Most of the cities – which are in the Beijing-Tianjin-Hebei region or the Fenwei Plain which includes parts of Shaanxi, Shanxi and Henan provinces — have enforced orange alerts, which are the second-most severe warnings on a tiered scale. Seven of the cities, including the province-level municipalities of Beijing and Tianjin, have issued yellow alerts, one notch below orange.
The alerts coincide with the beginning of the winter heating season in the country’s north, as well as an industrial comeback in the wake of suspended work earlier this year amid the domestic Covid-19 epidemic.
Industrial output has also increased year-on-year for enterprises producing crude steel, coke, cement and sheet glass, as well as those processing crude oil.
This is despite a plan by the environment ministry that says the cement industry should reduce production in the Beijing-Tianjin-Hebei from the beginning of November, in a bid to reduce the polluting sector’s contribution to seasonal smog.
Under a smog action plan, the cities now choked by smog will take localized measures based on their own capacity to reduce pollution.

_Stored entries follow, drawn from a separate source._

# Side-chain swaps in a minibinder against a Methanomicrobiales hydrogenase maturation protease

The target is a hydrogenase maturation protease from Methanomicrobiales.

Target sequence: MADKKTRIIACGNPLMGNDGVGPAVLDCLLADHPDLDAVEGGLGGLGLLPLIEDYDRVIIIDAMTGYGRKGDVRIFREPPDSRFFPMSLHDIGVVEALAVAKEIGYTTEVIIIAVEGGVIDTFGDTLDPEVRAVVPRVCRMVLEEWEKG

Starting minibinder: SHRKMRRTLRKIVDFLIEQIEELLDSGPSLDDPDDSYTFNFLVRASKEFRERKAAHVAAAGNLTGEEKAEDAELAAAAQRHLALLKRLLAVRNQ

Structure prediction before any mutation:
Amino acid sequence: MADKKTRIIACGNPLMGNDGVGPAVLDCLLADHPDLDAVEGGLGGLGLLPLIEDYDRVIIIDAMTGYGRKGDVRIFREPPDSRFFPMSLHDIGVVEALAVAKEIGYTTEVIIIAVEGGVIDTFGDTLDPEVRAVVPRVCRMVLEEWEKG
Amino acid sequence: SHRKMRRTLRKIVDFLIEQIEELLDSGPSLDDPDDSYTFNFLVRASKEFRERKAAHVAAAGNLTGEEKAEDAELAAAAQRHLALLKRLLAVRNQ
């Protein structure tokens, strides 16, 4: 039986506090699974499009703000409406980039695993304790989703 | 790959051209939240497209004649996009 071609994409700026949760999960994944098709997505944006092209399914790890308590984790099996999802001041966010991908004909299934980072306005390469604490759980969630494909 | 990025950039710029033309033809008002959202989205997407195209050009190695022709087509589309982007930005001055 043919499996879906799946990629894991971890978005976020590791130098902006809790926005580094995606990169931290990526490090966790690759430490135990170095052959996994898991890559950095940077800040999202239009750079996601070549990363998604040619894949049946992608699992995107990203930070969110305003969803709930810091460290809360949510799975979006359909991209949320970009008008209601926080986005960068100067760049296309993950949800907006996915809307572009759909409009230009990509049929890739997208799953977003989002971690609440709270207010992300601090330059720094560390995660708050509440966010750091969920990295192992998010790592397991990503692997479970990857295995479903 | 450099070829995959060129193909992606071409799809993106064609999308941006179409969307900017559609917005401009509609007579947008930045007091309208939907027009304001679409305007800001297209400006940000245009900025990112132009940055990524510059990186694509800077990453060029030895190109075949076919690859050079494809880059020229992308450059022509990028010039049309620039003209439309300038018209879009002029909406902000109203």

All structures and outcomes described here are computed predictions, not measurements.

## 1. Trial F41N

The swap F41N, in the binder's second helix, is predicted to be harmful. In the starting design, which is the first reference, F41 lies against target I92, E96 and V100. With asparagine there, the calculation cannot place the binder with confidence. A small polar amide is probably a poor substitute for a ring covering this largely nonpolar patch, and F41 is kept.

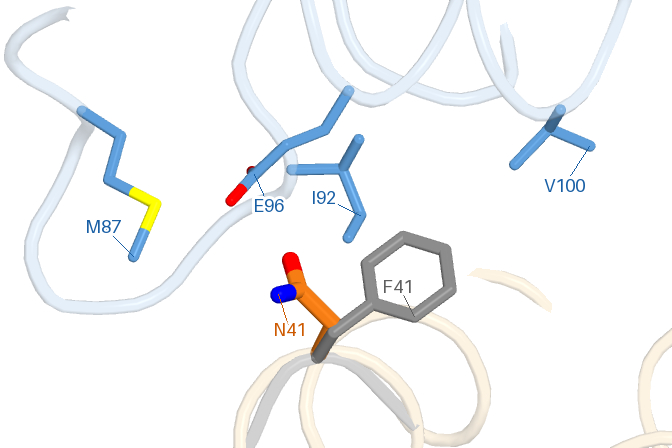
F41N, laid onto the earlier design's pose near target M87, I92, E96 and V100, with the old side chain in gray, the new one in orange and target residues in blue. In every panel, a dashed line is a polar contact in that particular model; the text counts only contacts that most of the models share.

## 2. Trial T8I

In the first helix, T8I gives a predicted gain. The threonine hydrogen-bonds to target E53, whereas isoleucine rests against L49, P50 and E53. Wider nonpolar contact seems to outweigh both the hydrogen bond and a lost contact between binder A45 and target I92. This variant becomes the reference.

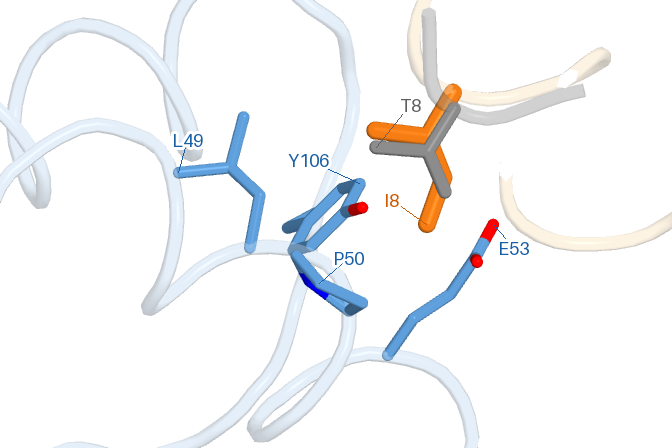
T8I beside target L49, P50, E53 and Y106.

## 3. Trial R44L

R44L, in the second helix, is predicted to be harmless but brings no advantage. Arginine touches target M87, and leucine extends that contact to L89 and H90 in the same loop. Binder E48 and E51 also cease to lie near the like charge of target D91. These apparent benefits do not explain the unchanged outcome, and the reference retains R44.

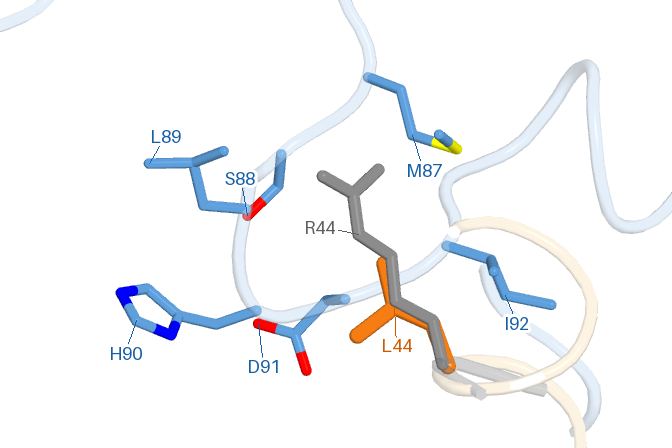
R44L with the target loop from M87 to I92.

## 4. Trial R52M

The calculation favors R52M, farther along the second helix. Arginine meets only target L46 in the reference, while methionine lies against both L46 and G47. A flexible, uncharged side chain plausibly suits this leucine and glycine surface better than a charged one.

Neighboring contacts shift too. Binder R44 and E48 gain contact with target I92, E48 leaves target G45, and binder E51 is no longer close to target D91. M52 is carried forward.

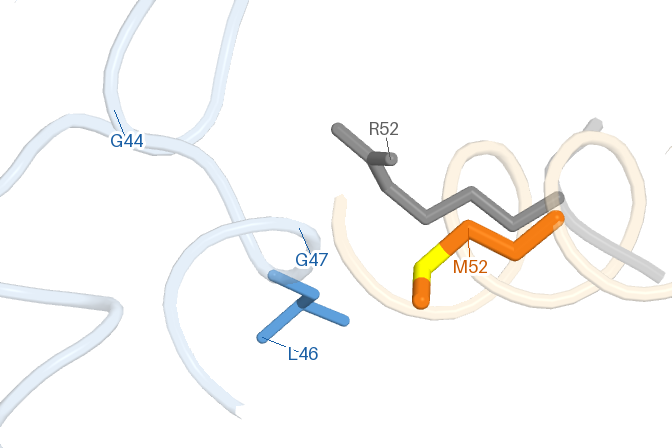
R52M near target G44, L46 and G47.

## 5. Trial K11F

For example, the Hebei province city of Tangshan, home to many heavy industries including a wealth of steel mills, should be able to cut its output of several smog components including particulate matter by as much as 30% in the short term.
A plan jointly issued in late October by several national ministries and provincial governments put smog targets in place for cities in the Beijing-Tianjin-Hebei and Fenwei Plain regions, setting daily average air pollution goals and limiting them to a certain number of heavily polluted days this winter. However, Beijing had exceeded its quota before the plan was even released.
The current smog event is predicted to end by Wednesday at the latest with the arrival of rainstorms across northern China, followed by a high pressure system rolling into the region from the northwest which will help dispel any remaining airborne contaminants.